A major bottleneck in the manufacture of recombinant therapeutic proteins is the time and effort needed for the generation of stable, high-producing mammalian cell lines. Conventional gene transfer methods for stable cell line generation rely on random transgene integration, resulting in unpredictable and highly variable levels of expression of the transgene in individual clones [1,2]. As a consequence, a large number of stably transfected cells must be analyzed to recover a few high-producing clones. Recently, we described the use of a PiggyBac (PB) transposon for the generation of high-producing mammalian cell lines [3]. The PB dual vector system consists of 1) a donor vector carrying an artificial transposon with a mammalian expression cassette for the recombinant transgene and puromycin selection marker and 2) a helper vector driving transient expression of the PB transposase (PBase). PB transposition mediates stable transgene integration via a “cut and paste” mechanism in which the PBase excises the artificial transposon sequence from the plasmid and catalyzes its insertion into the host cell genome. A main advantages of the PB system over conventional passive integration are an improved efficiency of transgene integration resulting in a more integration events and more stable clones. Furthermore, PB favors transgene integration into actively transcribed regions of the host genome [4]. The PB transposon has a high cargo capacity of up to 14 Kb and transposition results in the stable genomic integration of well-defined sequences, thus reducing the probability of integration of truncated, non-functional transgenes [5]. Finally, recent reports have demonstrated the feasibility of using the PB system to obtain persistent expression of multiple genes carried either on a single or on distinct donor vectors [6].

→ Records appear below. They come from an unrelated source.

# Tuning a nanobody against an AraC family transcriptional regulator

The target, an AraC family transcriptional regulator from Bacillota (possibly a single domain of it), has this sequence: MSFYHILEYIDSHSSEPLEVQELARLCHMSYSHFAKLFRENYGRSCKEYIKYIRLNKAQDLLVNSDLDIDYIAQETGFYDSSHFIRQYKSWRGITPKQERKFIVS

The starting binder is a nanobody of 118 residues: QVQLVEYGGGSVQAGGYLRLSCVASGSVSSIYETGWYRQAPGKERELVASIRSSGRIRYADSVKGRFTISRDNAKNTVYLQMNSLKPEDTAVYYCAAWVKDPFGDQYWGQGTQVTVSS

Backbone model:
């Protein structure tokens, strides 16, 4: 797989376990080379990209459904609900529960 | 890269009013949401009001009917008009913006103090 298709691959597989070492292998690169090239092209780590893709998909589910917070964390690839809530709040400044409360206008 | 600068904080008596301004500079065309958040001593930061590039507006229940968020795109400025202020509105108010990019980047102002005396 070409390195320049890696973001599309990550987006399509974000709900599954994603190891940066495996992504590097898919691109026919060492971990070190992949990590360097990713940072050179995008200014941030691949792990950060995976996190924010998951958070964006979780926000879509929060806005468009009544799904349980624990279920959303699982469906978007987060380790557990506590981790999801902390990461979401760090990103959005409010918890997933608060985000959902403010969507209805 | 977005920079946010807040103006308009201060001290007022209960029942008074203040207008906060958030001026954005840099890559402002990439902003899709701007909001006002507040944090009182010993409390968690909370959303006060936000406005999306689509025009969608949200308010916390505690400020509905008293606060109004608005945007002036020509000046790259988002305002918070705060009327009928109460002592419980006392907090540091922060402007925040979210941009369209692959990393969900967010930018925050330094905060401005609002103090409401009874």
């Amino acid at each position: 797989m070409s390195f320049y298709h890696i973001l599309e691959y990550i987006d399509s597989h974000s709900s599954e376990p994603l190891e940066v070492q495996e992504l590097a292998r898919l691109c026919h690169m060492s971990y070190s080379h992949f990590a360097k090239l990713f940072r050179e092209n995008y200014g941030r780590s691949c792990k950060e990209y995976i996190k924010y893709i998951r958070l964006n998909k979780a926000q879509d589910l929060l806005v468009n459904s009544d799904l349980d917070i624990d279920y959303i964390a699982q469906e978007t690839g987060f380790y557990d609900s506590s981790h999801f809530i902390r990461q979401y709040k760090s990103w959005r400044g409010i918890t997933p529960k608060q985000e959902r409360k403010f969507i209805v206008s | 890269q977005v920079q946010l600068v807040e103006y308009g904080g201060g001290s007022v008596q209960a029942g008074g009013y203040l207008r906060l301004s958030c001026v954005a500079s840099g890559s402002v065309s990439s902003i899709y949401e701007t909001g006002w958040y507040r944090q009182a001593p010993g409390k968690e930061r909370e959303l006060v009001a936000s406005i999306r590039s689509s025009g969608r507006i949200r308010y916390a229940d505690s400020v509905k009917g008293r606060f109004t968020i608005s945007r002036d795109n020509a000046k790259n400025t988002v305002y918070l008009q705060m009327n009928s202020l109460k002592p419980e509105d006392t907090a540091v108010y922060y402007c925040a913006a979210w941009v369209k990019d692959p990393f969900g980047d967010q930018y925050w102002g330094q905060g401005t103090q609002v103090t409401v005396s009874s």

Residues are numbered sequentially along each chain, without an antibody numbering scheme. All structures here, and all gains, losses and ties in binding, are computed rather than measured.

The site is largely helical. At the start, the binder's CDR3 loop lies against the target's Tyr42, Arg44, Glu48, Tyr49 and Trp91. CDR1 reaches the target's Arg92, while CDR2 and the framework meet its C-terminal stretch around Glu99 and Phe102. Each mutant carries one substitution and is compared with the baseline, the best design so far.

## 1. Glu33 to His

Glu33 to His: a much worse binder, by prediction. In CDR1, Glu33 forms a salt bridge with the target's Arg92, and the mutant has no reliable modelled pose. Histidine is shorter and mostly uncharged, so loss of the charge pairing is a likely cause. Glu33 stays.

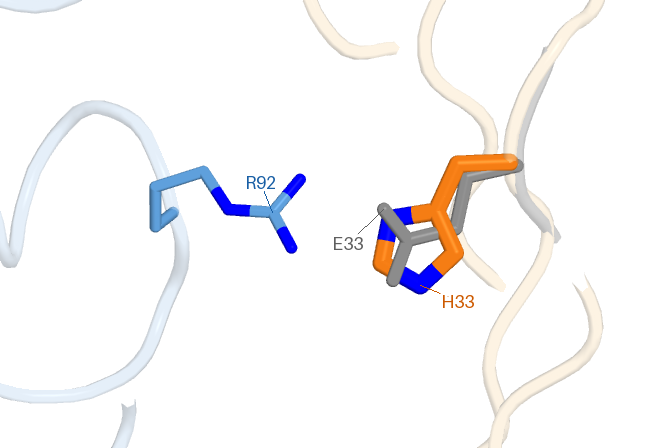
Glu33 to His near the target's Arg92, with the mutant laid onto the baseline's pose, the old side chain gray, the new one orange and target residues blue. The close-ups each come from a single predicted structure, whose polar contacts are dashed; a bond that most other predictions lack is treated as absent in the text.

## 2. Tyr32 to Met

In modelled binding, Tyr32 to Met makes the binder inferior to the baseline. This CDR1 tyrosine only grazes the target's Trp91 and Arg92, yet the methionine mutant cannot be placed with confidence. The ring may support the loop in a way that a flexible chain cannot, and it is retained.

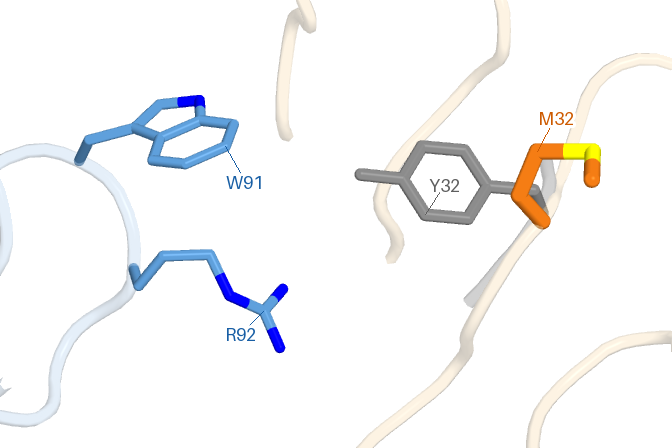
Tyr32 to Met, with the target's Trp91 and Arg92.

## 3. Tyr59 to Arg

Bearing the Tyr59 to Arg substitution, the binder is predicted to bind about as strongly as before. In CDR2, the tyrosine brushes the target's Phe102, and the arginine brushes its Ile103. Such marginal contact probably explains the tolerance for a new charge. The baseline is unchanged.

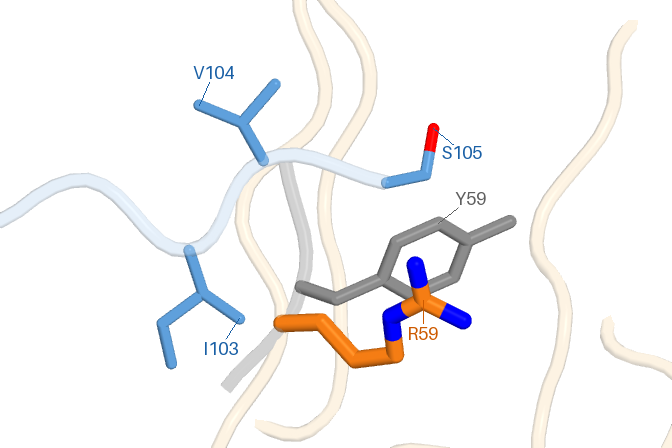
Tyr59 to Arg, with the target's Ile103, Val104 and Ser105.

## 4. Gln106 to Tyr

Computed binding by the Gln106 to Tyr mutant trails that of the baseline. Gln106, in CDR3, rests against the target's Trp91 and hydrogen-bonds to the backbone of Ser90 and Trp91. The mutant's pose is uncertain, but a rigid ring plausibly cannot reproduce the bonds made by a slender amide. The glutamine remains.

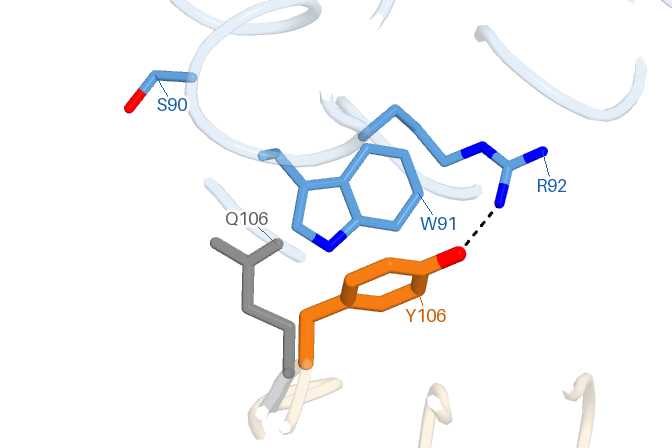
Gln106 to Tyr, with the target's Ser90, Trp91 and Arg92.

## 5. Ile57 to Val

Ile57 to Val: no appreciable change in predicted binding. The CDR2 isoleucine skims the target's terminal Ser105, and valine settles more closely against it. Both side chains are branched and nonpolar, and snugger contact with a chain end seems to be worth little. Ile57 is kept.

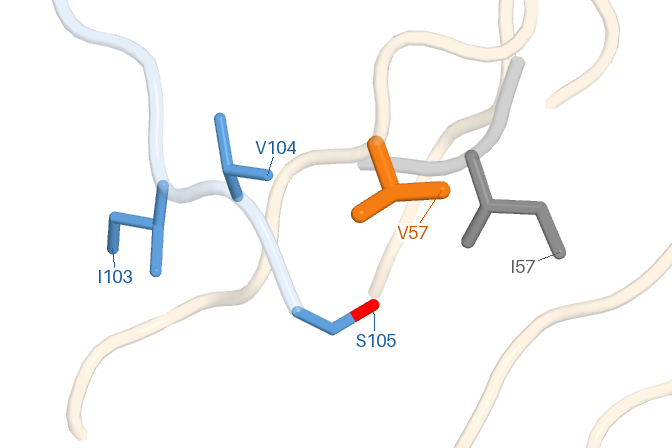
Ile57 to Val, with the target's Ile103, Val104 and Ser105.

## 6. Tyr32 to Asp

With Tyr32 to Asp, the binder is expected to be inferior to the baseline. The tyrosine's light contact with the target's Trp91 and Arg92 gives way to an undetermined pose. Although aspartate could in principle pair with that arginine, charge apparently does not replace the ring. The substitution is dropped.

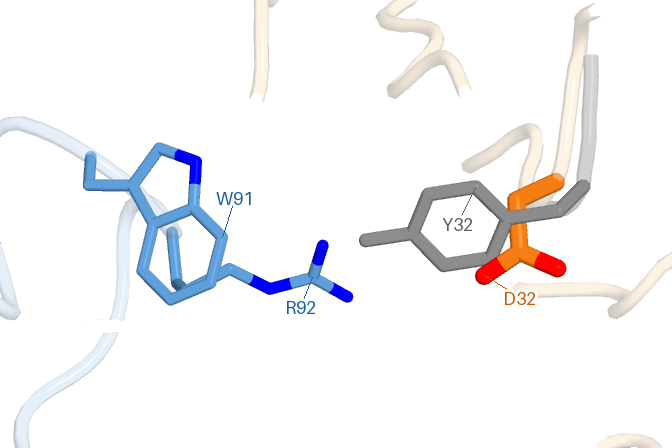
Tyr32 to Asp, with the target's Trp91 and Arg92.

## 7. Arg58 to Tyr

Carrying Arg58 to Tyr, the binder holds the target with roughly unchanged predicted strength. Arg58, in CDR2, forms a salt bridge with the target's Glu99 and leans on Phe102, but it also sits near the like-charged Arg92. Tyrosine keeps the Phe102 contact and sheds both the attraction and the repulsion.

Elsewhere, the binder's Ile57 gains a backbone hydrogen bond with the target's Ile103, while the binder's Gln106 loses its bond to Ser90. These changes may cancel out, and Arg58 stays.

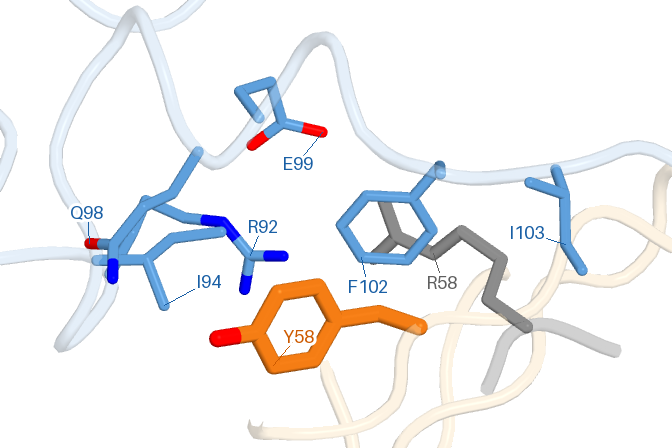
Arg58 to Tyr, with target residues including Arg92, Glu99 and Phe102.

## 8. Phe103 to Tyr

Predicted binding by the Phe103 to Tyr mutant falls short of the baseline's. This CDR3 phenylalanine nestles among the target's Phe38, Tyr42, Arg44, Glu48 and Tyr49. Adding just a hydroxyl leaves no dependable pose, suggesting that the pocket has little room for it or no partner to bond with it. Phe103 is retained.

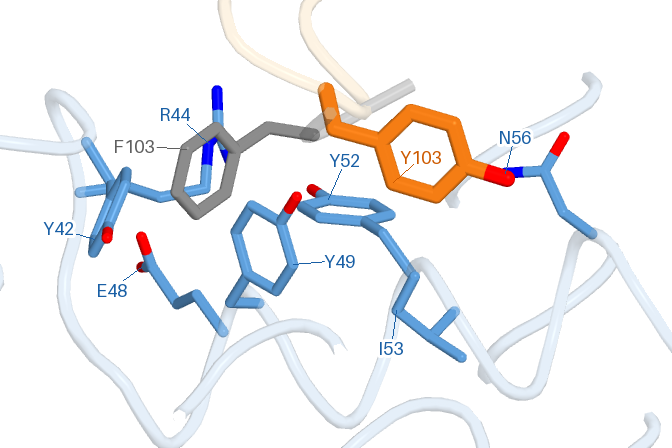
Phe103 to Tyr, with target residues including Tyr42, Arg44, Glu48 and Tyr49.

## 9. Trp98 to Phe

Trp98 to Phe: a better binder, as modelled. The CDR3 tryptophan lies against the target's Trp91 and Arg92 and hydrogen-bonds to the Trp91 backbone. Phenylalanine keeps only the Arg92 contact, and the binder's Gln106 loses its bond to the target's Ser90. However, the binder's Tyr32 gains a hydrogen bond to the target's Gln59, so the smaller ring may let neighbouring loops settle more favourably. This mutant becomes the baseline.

We initially determined the efficiency of the PB system in the generation of stable lines using suspension adapted mammalian cells. CHO and HEK 293 cells were co-transfected with an eGFP-bearing donor plasmid along with the PB helper plasmid. The cells were then grown in the absence of puromycin, and the percentage of GFP-expressing cells in each culture was determined by flow cytometry on a daily basis. By 21 days post-transfection, the remaining GFP-positive cells were assumed to be recombinant. Compared to conventional transfection of plasmid DNA, PB transposition resulted in an improvement in the efficiency of stable cell line generation up to 20-fold for both CHO and HEK 293 cells (Figure 1A).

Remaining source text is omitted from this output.